I can map a drive to the workstations and can ping these systems too. Where can I find the log file, locally, on the workstation after I map a drive to it?
Thanks. I’m looking through a workstation’s log and do not see any note of a “GatherAction command received”. Is this a UDP packet going out on port 52311?
Ok, so if you don’t see “GatherAction command received” that indicates that the UDP message never arrived at the BES Client. You might try taking a few more actions, in you still don’t see this line that indicates UDP is blocked and you’ll likely want to start checking firewalls. If you do get the message, then you are likely looking at temporary network issues that are causing some UDP messages to be lost but not others.
It looks like Windows Firewall was the culprit. After shutting down that service on a workstation actions moved rather quickly. We’ll work to see how we can get Windows Firewall to get out of Bigfix’s way.
There are a number of Fixlets in the BES Support site that will open the Firewall ports necessary for BigFix to function properly. It is recommend that you take these as policy actions. Initial installs of the client will take the policy action on the first action site gather attempt and you will not have any delay when taking actions. In cases where the client is installed and the firewall is blocking action notifications from getting through to the client, the client will initiate a gather within 24 hours (by default), at which point it will gather the action to open up the firewall ports and communication will then work normally.
To find the Fixlets, do a search in your console for Fixlets in the BES Support site that have “Firewall” in the name.
You should take these actions as a master operator.
I am trying to add all these Windows Firewall fixlets that Jesse mentioned in post #9 into a baseline. Then I take the baseline as policy action. The problem is that if I take the individual fixlet as a policy action it works fine, but it fails if part of a baseline. On Windows XP machines the status says Failed and on Vista it stays Evaluating indefinitely. Is this a bug… or maybe an ant?
Is there any particular reason to take these actions as a master operator, as Jesse stated? Even taken as master operator, the action fails the same way.
Taking the action as a master vs. non-master shouldn’t cause an issue… also you shouldn’t have an issue with baselines vs. standard actions and so I am not sure what is going wrong…

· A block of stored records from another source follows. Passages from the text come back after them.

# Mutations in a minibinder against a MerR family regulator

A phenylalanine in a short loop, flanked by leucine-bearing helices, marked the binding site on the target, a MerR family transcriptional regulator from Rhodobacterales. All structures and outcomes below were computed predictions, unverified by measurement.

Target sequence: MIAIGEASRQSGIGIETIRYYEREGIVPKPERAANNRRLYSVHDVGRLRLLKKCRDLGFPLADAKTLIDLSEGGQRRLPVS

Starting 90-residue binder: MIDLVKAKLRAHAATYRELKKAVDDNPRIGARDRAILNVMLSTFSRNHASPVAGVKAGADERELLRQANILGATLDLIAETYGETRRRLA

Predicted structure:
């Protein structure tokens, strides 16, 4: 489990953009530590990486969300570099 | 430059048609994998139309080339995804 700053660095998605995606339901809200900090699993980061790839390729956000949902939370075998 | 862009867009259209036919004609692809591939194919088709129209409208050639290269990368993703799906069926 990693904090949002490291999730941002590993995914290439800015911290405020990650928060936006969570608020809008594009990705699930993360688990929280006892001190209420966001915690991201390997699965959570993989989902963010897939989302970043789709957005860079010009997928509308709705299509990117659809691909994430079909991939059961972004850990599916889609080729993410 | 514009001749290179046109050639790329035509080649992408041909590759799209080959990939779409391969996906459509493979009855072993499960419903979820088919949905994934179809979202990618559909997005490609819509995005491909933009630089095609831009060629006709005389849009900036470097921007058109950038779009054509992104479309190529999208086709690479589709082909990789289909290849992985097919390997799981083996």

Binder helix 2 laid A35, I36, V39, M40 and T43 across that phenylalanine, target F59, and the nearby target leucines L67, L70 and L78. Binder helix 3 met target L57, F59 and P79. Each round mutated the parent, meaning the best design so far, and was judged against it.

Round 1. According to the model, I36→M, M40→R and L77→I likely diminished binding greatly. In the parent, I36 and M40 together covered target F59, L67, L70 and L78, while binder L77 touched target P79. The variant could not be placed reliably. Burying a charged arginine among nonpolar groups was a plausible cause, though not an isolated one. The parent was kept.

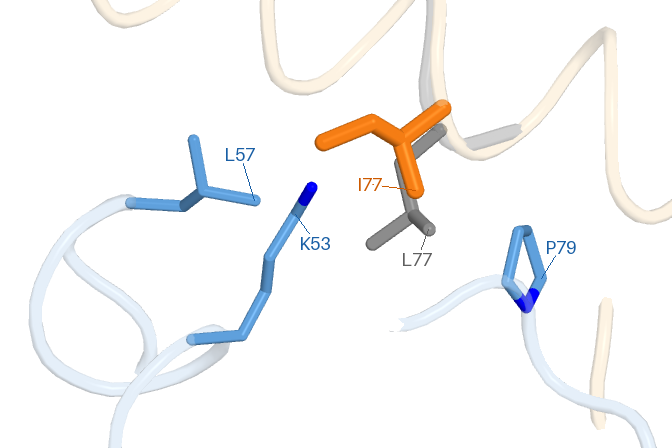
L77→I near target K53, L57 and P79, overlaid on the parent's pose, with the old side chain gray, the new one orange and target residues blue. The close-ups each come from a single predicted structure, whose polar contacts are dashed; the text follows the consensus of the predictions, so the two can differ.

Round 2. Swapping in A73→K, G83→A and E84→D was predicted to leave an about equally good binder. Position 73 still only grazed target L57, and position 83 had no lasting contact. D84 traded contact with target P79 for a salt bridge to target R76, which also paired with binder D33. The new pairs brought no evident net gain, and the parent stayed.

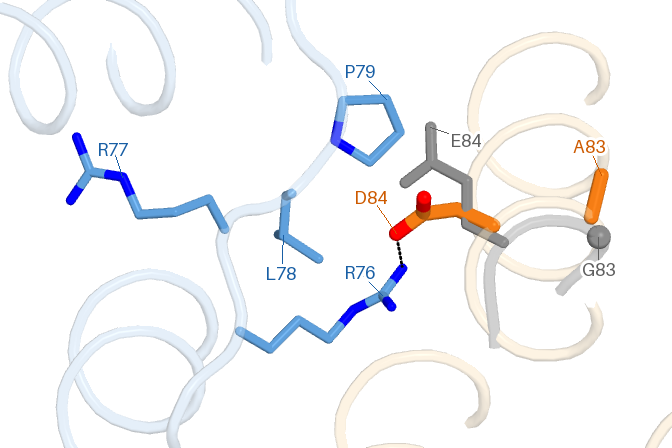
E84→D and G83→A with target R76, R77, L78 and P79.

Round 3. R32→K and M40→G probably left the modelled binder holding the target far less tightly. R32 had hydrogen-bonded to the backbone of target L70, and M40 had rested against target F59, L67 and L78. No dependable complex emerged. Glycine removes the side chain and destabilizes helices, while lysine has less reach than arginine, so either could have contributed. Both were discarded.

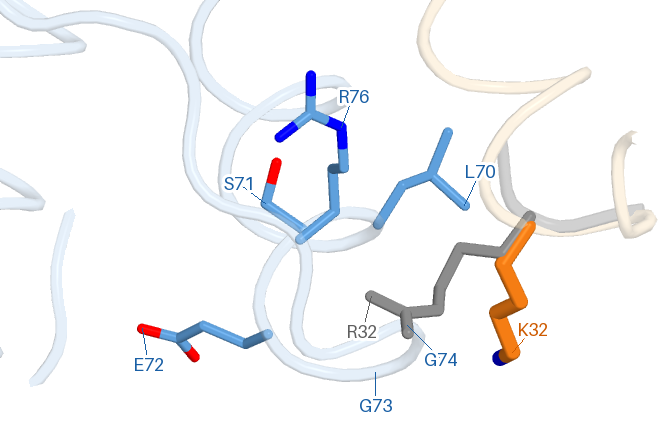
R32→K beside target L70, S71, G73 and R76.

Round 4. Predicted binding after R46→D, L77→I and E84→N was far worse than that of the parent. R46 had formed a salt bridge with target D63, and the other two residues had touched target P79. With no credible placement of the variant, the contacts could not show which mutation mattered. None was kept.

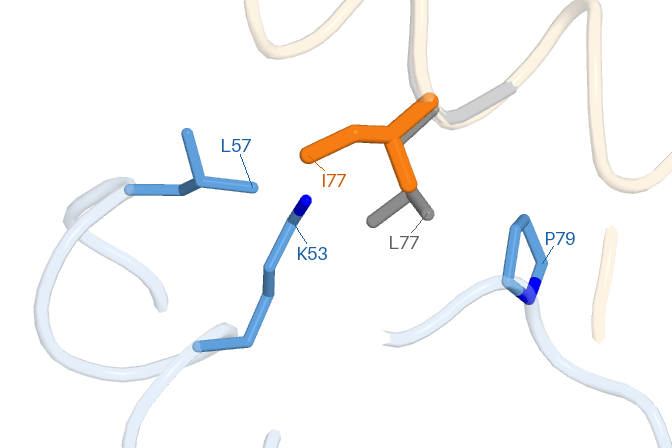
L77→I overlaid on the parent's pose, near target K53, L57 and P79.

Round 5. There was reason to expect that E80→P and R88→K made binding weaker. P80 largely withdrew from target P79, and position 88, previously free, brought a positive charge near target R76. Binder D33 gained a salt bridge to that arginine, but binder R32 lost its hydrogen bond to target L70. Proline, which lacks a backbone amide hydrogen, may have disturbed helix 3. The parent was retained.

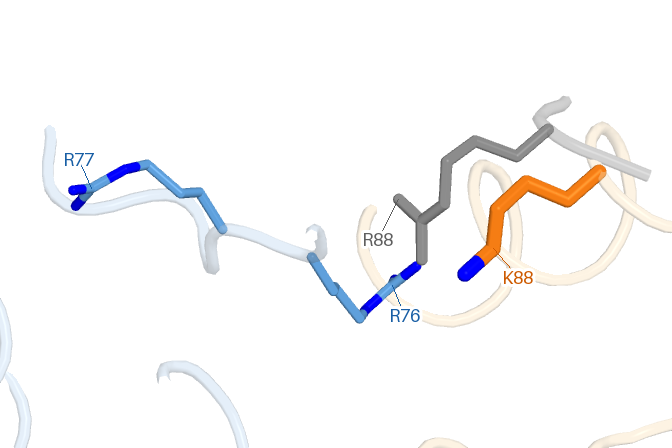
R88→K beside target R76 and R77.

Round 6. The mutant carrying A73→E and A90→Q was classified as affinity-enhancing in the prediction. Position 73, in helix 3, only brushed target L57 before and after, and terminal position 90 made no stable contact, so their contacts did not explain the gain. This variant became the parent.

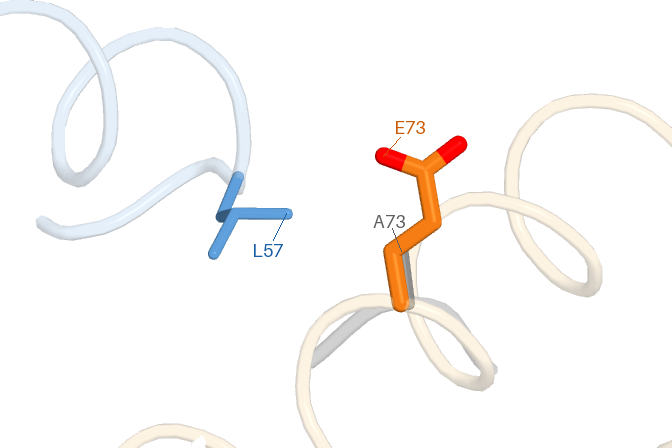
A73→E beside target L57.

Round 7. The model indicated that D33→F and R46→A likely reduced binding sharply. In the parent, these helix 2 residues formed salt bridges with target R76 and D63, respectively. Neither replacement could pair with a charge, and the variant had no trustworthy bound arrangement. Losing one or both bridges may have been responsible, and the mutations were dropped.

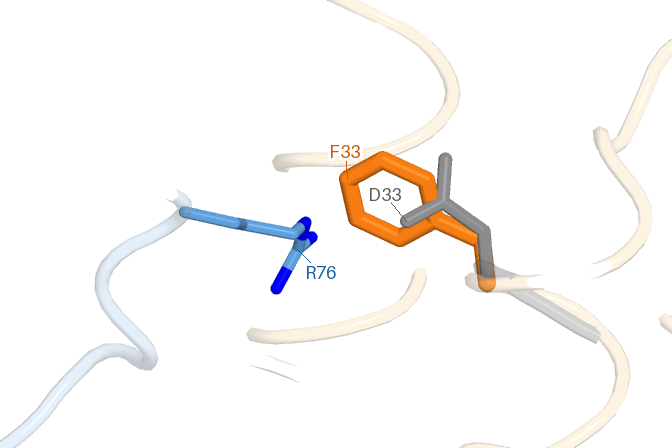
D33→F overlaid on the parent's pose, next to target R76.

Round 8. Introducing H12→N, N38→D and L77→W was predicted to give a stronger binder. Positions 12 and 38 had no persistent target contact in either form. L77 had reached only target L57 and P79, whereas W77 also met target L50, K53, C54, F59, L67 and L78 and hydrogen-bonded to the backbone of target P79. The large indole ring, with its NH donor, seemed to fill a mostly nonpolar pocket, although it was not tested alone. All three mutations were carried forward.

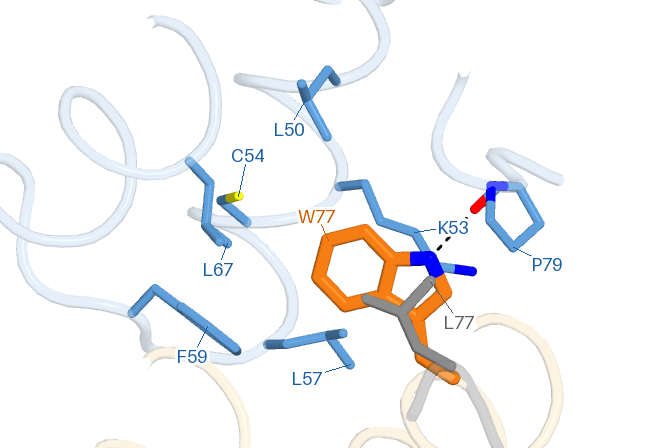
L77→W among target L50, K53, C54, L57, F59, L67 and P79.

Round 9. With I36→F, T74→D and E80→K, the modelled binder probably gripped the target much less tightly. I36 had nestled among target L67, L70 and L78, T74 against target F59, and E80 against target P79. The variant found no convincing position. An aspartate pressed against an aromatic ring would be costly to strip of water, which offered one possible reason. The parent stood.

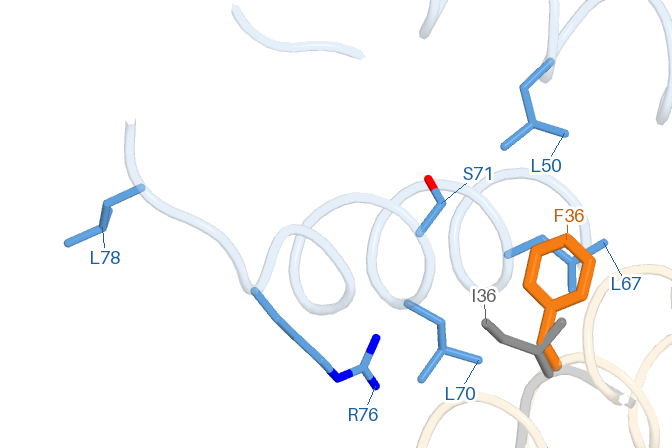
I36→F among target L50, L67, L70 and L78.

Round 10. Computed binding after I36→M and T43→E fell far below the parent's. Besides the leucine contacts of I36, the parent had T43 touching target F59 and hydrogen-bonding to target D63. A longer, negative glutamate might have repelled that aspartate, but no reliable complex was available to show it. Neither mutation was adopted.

You can start a support case if you want someone to specifically look at it…
The issue that you guys found was that the Runquiet.exe wasn’t refered to by the full pathname. Here is an easy fix:
Right-click on the Fixlet and create a custom copy.

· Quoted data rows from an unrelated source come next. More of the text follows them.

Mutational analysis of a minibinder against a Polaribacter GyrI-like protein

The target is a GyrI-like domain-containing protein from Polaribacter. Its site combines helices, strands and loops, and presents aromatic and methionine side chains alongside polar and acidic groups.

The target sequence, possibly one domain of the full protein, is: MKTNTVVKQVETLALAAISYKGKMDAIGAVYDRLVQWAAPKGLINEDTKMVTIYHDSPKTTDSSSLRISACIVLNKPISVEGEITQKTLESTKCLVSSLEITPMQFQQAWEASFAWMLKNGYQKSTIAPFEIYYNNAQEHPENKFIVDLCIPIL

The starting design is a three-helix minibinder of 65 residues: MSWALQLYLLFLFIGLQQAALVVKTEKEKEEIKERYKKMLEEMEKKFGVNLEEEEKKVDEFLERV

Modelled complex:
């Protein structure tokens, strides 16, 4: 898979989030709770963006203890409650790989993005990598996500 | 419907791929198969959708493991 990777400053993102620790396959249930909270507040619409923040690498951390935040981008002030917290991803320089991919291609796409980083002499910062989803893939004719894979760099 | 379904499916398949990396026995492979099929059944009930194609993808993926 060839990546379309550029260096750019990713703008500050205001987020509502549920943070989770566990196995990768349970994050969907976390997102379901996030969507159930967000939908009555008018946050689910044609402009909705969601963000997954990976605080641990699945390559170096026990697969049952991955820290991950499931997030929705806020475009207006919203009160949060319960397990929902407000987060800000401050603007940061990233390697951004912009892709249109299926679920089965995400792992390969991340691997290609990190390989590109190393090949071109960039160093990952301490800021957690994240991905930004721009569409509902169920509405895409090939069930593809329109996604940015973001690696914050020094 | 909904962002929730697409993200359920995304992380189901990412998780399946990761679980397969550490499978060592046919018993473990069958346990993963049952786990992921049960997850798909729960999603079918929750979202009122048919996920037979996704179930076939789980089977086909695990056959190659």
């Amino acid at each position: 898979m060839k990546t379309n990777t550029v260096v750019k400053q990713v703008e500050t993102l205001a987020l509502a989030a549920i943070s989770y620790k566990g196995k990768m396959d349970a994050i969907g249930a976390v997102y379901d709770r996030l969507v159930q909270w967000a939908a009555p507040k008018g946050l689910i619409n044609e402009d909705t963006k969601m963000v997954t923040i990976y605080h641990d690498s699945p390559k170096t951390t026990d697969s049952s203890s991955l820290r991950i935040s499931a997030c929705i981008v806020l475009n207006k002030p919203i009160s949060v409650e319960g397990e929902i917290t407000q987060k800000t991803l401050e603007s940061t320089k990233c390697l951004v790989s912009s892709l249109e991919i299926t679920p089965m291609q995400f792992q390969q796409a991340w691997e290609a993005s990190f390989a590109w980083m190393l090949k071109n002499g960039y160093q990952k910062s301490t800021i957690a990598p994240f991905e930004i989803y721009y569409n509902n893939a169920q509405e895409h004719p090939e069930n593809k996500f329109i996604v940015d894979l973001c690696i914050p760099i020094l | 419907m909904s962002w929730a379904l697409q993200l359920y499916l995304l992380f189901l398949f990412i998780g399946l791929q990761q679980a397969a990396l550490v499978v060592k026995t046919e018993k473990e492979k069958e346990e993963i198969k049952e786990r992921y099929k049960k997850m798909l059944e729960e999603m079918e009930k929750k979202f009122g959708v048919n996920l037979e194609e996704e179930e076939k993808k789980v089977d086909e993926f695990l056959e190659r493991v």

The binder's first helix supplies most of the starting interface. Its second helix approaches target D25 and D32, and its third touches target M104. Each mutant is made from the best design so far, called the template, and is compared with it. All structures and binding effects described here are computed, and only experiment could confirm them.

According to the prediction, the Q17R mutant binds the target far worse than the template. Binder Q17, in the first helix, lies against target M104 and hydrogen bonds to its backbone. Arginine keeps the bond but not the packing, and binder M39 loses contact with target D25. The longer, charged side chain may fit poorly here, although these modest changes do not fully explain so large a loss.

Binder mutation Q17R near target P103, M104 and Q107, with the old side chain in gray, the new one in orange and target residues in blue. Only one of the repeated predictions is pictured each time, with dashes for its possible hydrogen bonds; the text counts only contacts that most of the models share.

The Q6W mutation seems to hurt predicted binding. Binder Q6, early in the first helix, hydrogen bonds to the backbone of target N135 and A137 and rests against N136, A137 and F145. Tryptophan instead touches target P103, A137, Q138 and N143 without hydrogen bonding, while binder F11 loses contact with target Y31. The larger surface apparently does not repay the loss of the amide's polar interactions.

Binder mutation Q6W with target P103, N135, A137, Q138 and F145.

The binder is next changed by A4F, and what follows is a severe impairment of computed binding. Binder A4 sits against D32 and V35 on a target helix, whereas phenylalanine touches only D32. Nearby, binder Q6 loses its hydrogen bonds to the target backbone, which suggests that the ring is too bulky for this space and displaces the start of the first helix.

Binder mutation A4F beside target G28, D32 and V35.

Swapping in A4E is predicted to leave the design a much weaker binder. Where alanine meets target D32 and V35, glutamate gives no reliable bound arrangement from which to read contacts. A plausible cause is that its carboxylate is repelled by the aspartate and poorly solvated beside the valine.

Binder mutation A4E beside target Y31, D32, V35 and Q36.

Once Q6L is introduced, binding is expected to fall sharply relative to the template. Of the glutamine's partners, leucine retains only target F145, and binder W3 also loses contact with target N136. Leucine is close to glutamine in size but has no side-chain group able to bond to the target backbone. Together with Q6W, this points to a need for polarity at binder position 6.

In the actionscript, change the line “wait runquiet.exe” to “waithidden”.
The resulting action is:
waithidden “{pathname of system folder}\netsh.exe” firewall add portopening protocol=UDP port={value “ListenPort” of key “HKLM\SOFTWARE\BigFix\EnterpriseClient\GlobalOptions” of registry} name=“BES
Client” mode=ENABLE profile=ALL
Then you can put this Fixlet in a baseline with no problems.
Your fix above works well on XP, thanks for posting it.
As I mentioned earlier, same issue exists with the fixlet for Vista, named “Windows Firewall is Blocking BES Traffic - Windows Vista/2008 - BES Client >= 7.0”
To make it work, I followed your advice and created a custom copy. In the Action script I replaced the below line
wait “{pathname of client folder of site “BESSupport” & “\RunQuiet.exe”}” restart_services.bat
with this one:
wait “{location of regapp “BESClient.exe”}__BESData\BES Support\RunQuiet.exe” restart_services.bat
Even though my policy action now unblocks the Windows firewall as expected, I still see issues. On Vista, if I uncheck the BES Client (only uncheck, not Delete) under the Exception tab in Windows Firewall Settings, the next time my policy action runs, there is another entry ‘BES Client’ that appears in the list with programs, which is basically creating duplicates (the newest one is checked and the old ones stay unchecked). I would expect it to only show one entry for bes client.
Why is the duplicates happen and how it can be fixed?